▸ Exercise description:
Once the line holding "F99→M/T101→V near target" is found in the entries below, transcribe exactly every line up to and including the one holding "F99→S laid onto", but leave out the pictures.

▸ Data to use:

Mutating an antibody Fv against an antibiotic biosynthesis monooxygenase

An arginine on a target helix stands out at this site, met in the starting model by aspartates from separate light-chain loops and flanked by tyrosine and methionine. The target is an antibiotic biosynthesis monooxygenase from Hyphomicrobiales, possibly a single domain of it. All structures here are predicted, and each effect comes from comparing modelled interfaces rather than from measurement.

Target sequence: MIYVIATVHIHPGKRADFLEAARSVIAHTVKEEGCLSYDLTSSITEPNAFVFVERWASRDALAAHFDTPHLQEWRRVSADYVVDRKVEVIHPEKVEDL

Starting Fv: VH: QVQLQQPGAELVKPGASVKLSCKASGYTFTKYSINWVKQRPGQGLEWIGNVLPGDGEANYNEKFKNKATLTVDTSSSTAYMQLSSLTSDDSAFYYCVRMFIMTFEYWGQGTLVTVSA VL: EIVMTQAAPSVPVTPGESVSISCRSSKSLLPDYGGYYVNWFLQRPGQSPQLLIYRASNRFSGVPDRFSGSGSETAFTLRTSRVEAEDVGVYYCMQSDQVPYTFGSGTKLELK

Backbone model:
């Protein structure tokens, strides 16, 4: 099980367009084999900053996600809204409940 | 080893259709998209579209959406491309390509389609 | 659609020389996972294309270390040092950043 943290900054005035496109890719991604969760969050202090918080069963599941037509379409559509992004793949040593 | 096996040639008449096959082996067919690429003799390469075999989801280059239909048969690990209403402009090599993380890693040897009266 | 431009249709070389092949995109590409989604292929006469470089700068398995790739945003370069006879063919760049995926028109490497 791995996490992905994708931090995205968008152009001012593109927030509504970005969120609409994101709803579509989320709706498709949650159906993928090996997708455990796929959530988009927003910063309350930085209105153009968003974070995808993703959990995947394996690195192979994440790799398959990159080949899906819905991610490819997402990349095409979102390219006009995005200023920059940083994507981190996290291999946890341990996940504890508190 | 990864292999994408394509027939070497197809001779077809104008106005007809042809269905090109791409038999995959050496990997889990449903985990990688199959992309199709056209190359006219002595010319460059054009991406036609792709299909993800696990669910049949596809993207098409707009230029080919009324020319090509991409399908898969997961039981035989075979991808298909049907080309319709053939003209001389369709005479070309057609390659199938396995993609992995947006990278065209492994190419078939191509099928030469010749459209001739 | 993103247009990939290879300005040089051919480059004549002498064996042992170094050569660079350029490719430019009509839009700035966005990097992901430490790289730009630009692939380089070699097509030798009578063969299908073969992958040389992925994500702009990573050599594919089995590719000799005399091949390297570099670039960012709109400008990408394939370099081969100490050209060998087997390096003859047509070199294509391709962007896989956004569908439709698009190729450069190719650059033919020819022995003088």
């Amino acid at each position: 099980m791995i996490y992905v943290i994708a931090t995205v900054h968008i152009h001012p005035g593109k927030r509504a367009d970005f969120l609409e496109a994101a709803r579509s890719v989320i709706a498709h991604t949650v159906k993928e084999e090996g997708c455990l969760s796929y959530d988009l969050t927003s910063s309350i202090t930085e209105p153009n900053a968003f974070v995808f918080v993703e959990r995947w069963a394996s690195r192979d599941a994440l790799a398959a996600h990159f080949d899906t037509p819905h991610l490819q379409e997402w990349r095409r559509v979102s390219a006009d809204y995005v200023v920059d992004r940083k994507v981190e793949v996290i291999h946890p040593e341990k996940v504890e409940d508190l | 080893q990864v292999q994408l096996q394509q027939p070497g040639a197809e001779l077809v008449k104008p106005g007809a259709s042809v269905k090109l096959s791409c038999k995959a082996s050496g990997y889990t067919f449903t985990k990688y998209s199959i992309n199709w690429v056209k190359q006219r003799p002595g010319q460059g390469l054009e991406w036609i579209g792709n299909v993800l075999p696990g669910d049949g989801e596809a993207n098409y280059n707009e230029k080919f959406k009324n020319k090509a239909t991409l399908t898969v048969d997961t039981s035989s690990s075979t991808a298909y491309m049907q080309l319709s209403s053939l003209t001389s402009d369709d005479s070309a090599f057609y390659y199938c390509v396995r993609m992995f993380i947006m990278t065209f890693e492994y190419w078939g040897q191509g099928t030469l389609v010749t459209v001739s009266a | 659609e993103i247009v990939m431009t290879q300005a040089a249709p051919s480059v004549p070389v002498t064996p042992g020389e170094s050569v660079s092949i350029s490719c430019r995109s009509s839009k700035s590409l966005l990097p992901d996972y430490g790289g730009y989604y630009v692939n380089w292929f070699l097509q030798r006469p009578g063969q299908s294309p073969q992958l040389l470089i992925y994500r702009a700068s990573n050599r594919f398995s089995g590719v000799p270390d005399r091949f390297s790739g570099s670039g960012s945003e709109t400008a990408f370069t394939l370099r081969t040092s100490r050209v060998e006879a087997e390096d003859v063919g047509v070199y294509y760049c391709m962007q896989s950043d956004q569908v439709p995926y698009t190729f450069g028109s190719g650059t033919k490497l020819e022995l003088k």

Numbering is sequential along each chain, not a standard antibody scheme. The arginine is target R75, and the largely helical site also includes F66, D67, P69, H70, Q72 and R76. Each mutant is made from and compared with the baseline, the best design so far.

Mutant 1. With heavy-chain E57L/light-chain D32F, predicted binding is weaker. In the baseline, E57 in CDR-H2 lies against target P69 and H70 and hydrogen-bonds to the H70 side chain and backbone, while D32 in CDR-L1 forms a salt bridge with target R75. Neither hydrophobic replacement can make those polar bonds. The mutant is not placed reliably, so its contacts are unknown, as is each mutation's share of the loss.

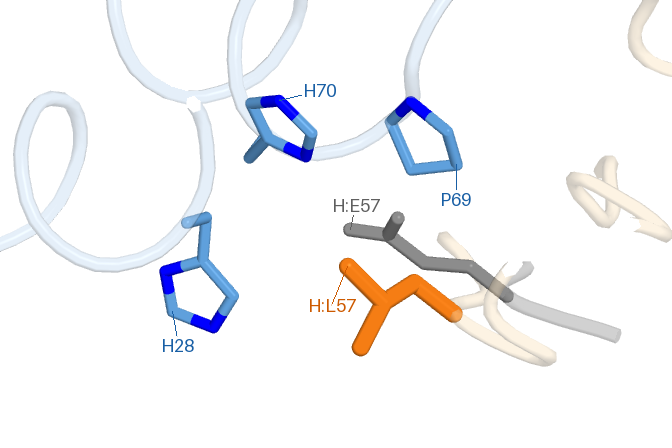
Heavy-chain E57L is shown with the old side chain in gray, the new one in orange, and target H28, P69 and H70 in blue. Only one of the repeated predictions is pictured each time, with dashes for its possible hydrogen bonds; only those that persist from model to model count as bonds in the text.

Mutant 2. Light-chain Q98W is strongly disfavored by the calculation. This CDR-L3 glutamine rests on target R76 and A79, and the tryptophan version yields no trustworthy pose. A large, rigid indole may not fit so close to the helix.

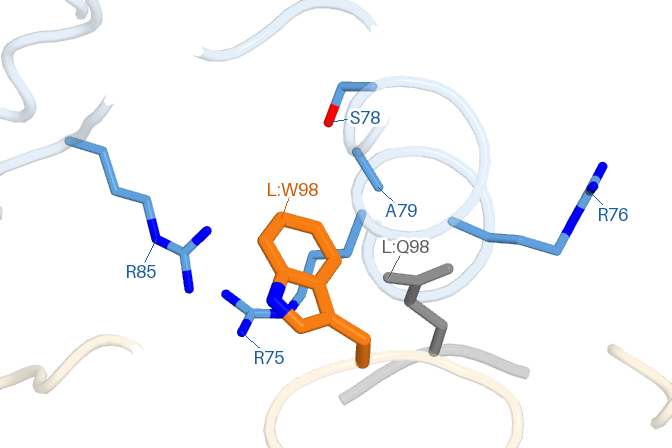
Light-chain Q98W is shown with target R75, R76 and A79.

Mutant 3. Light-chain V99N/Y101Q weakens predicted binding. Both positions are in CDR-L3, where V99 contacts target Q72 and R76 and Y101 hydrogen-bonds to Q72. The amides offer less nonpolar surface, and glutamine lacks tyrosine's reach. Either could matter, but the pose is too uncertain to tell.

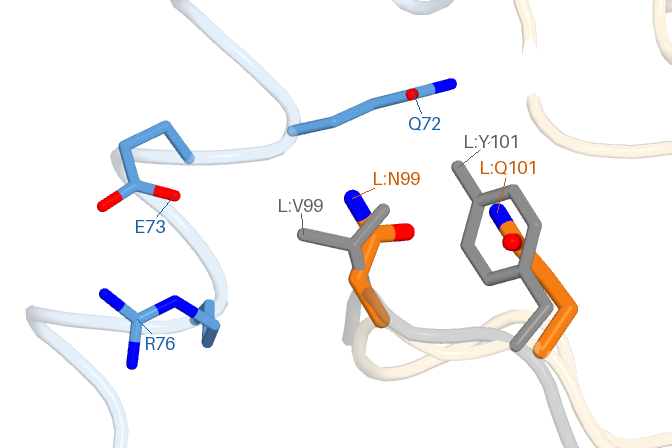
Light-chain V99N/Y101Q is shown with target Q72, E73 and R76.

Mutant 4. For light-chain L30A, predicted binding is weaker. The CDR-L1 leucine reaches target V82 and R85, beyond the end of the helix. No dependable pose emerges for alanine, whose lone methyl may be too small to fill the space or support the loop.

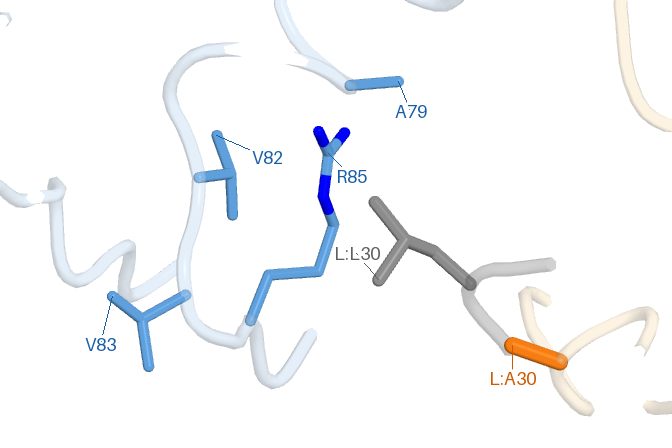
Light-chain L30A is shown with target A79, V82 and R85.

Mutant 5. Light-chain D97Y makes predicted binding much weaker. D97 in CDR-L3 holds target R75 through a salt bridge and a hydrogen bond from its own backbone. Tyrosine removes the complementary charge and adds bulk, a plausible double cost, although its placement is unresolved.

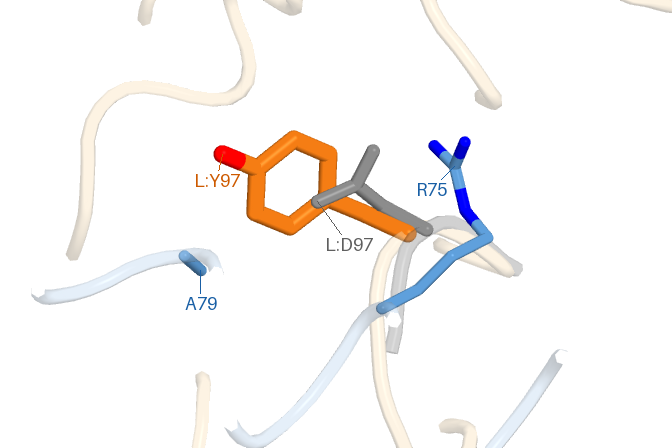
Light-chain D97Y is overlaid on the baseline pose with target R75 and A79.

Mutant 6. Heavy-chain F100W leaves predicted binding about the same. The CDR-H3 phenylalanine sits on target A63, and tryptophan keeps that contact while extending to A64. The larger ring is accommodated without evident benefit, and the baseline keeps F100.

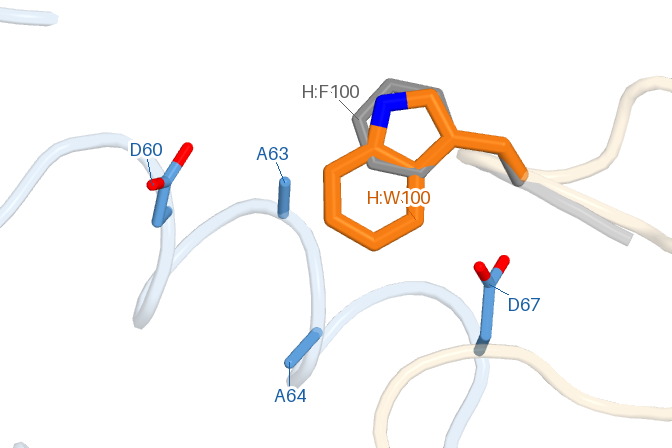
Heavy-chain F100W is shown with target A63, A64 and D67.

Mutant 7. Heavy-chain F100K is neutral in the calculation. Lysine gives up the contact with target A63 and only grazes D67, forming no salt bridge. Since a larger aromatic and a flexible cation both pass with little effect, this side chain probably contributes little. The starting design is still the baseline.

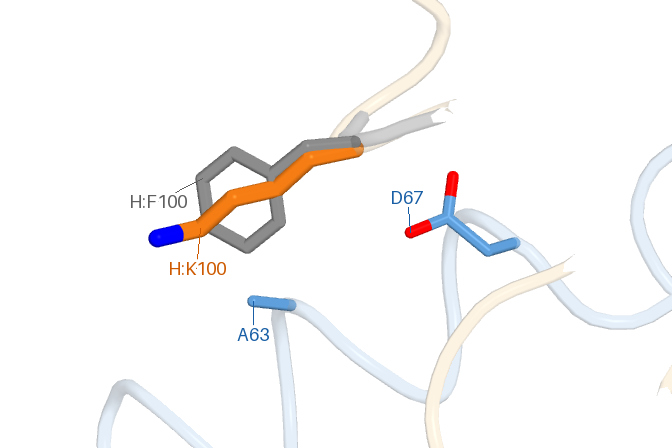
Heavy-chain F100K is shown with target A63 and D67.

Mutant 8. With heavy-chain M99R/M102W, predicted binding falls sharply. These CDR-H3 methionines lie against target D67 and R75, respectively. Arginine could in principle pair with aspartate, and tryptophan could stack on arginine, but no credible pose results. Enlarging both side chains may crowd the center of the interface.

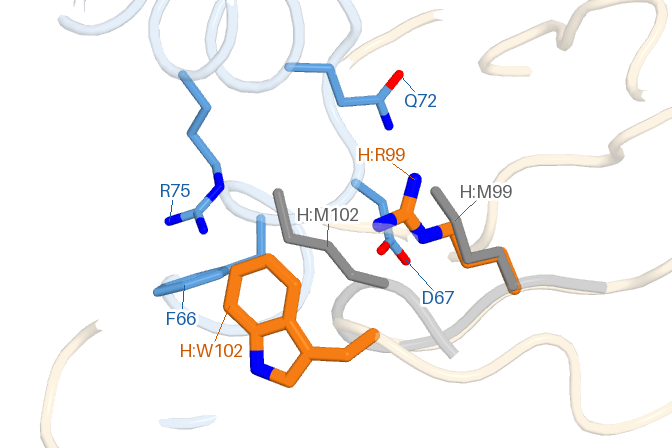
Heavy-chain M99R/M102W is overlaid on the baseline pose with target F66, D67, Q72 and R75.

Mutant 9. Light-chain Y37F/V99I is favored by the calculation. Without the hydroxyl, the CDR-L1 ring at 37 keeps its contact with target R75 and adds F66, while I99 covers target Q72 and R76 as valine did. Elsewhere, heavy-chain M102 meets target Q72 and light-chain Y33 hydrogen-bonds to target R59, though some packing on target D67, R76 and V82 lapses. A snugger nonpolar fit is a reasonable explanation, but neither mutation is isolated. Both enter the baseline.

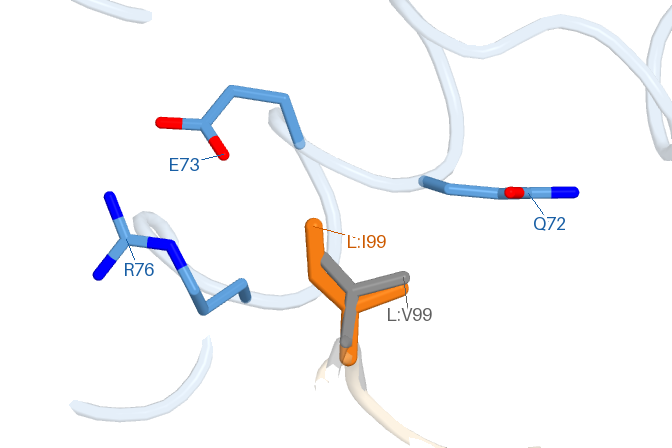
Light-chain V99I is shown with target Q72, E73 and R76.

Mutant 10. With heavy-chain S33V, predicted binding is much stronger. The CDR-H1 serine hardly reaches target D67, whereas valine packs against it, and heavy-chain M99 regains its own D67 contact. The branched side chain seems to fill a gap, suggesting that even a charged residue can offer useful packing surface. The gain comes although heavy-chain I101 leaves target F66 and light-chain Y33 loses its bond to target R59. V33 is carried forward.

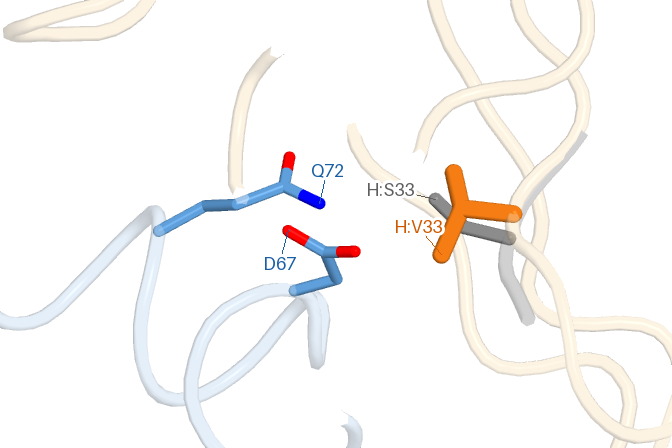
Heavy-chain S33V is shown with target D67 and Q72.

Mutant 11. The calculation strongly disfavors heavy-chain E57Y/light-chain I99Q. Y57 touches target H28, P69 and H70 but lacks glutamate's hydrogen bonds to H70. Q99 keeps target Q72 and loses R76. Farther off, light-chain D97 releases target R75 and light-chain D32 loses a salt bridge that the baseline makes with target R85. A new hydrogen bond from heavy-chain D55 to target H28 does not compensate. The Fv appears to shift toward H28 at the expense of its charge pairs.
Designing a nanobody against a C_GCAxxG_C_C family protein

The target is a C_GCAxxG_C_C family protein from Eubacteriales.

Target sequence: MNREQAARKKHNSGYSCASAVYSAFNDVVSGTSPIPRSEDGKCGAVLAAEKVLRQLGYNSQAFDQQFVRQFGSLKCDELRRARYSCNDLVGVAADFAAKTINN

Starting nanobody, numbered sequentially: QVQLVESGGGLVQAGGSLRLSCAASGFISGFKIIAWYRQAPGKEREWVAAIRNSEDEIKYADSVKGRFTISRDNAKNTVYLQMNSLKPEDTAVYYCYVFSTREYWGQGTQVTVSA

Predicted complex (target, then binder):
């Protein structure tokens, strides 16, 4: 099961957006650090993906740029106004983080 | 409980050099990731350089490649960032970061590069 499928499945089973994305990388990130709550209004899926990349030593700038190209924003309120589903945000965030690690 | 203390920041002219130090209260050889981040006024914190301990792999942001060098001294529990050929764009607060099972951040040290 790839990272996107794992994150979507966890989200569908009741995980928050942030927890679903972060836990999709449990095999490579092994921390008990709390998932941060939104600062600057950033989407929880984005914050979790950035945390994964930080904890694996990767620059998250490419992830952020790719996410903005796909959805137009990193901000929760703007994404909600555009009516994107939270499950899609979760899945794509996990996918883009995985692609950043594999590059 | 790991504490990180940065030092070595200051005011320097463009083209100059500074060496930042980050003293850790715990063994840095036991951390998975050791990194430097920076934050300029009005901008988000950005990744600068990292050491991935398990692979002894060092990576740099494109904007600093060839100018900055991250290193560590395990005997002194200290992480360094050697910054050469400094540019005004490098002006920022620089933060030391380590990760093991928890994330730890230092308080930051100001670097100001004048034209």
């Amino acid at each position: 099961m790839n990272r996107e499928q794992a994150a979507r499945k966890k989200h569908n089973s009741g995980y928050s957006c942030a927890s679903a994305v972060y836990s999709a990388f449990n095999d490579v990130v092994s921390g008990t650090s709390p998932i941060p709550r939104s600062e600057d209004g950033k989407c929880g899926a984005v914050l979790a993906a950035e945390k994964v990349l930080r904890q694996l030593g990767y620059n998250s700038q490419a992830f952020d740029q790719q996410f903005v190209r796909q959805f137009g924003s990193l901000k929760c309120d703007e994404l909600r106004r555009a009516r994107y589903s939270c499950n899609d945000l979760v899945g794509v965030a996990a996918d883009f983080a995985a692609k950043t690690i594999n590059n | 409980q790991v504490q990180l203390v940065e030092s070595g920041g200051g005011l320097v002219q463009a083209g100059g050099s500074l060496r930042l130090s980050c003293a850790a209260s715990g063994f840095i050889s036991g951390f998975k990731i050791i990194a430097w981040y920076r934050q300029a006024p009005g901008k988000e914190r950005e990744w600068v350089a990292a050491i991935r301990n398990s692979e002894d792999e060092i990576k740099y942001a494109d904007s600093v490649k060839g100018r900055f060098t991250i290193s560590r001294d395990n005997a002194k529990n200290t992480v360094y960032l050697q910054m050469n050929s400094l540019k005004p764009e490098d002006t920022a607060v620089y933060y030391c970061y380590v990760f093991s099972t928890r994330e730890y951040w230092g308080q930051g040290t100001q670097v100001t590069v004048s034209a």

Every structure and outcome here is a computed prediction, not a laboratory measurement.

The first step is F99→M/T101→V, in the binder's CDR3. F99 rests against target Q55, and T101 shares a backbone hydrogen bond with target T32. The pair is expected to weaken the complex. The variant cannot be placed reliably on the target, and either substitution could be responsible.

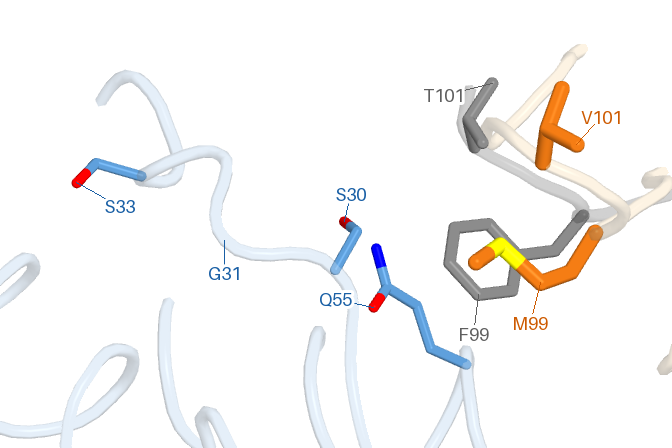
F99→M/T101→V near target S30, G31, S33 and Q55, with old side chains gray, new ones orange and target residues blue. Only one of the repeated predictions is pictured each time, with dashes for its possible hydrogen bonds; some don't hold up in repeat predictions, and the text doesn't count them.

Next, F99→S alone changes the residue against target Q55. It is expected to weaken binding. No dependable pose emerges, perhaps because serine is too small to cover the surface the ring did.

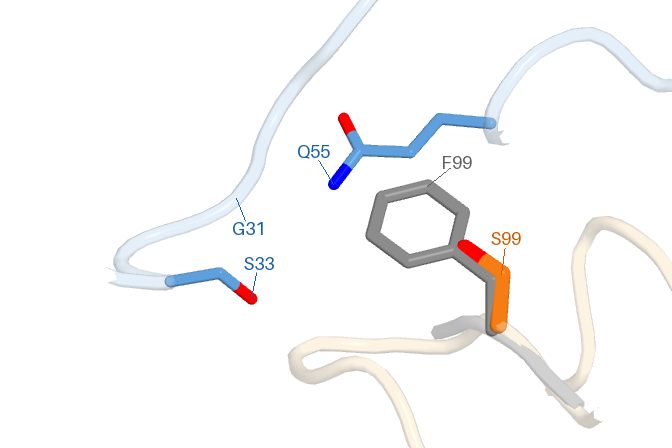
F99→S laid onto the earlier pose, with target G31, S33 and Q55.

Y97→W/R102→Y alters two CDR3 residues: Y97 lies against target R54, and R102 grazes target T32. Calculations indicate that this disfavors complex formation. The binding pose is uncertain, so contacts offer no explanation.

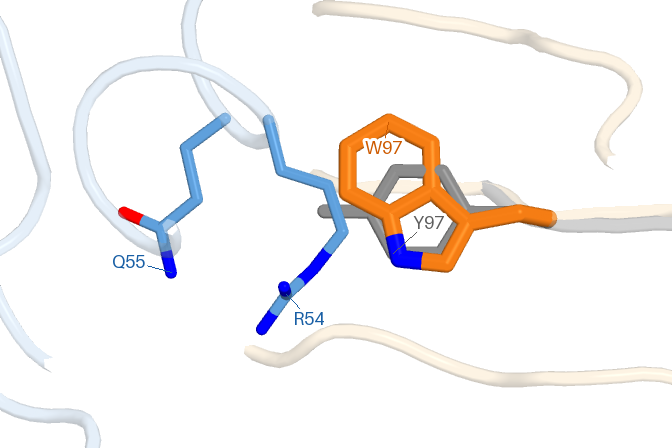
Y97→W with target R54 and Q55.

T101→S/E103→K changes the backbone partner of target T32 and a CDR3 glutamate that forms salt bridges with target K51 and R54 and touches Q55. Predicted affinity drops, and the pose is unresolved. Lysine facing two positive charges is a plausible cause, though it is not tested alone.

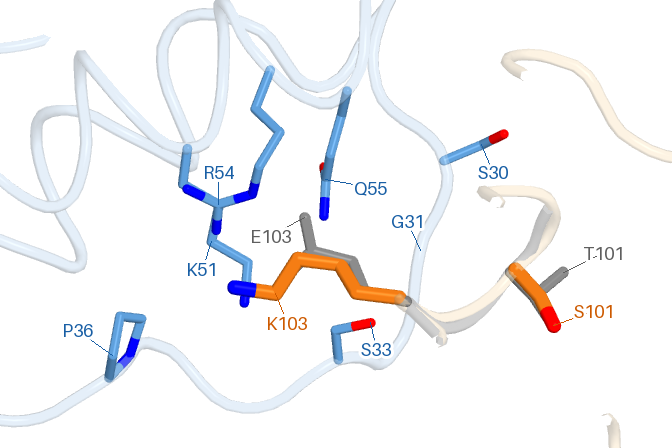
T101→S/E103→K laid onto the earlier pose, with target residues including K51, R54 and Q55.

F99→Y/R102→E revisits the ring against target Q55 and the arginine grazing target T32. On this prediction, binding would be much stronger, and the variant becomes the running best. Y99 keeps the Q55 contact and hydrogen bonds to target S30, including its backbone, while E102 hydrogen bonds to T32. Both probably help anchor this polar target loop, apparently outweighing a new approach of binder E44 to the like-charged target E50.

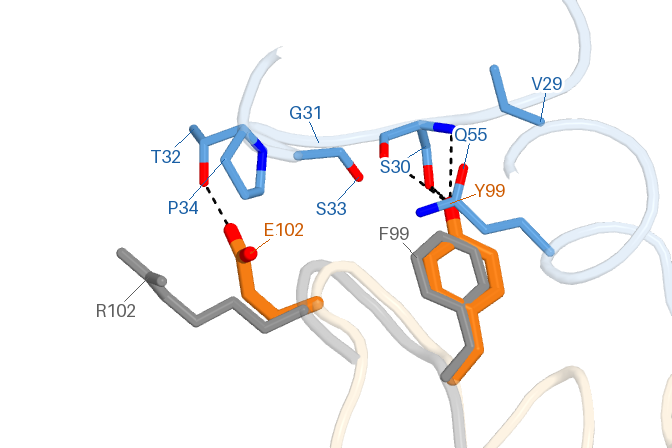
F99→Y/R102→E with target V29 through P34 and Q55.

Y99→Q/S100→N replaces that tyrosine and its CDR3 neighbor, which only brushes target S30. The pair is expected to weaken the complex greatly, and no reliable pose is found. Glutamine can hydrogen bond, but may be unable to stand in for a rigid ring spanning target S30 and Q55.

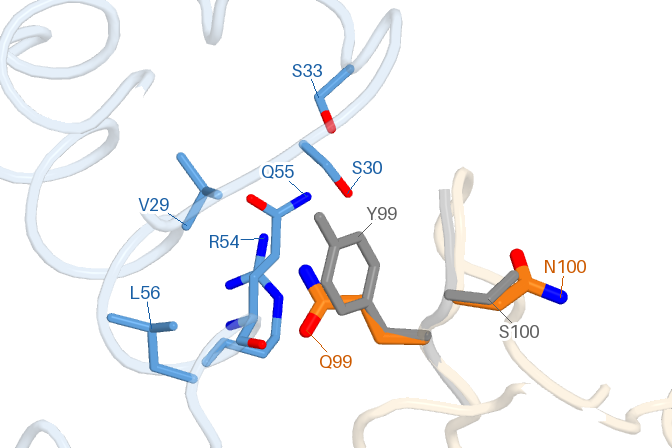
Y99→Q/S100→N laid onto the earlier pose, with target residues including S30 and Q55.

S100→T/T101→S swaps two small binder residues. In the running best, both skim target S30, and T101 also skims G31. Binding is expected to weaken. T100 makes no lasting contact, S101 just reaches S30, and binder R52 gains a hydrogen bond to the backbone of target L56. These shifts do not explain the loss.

▸ Exercise response:
F99→M/T101→V near target S30, G31, S33 and Q55, with old side chains gray, new ones orange and target residues blue. Only one of the repeated predictions is pictured each time, with dashes for its possible hydrogen bonds; some don't hold up in repeat predictions, and the text doesn't count them.

Next, F99→S alone changes the residue against target Q55. It is expected to weaken binding. No dependable pose emerges, perhaps because serine is too small to cover the surface the ring did.

F99→S laid onto the earlier pose, with target G31, S33 and Q55.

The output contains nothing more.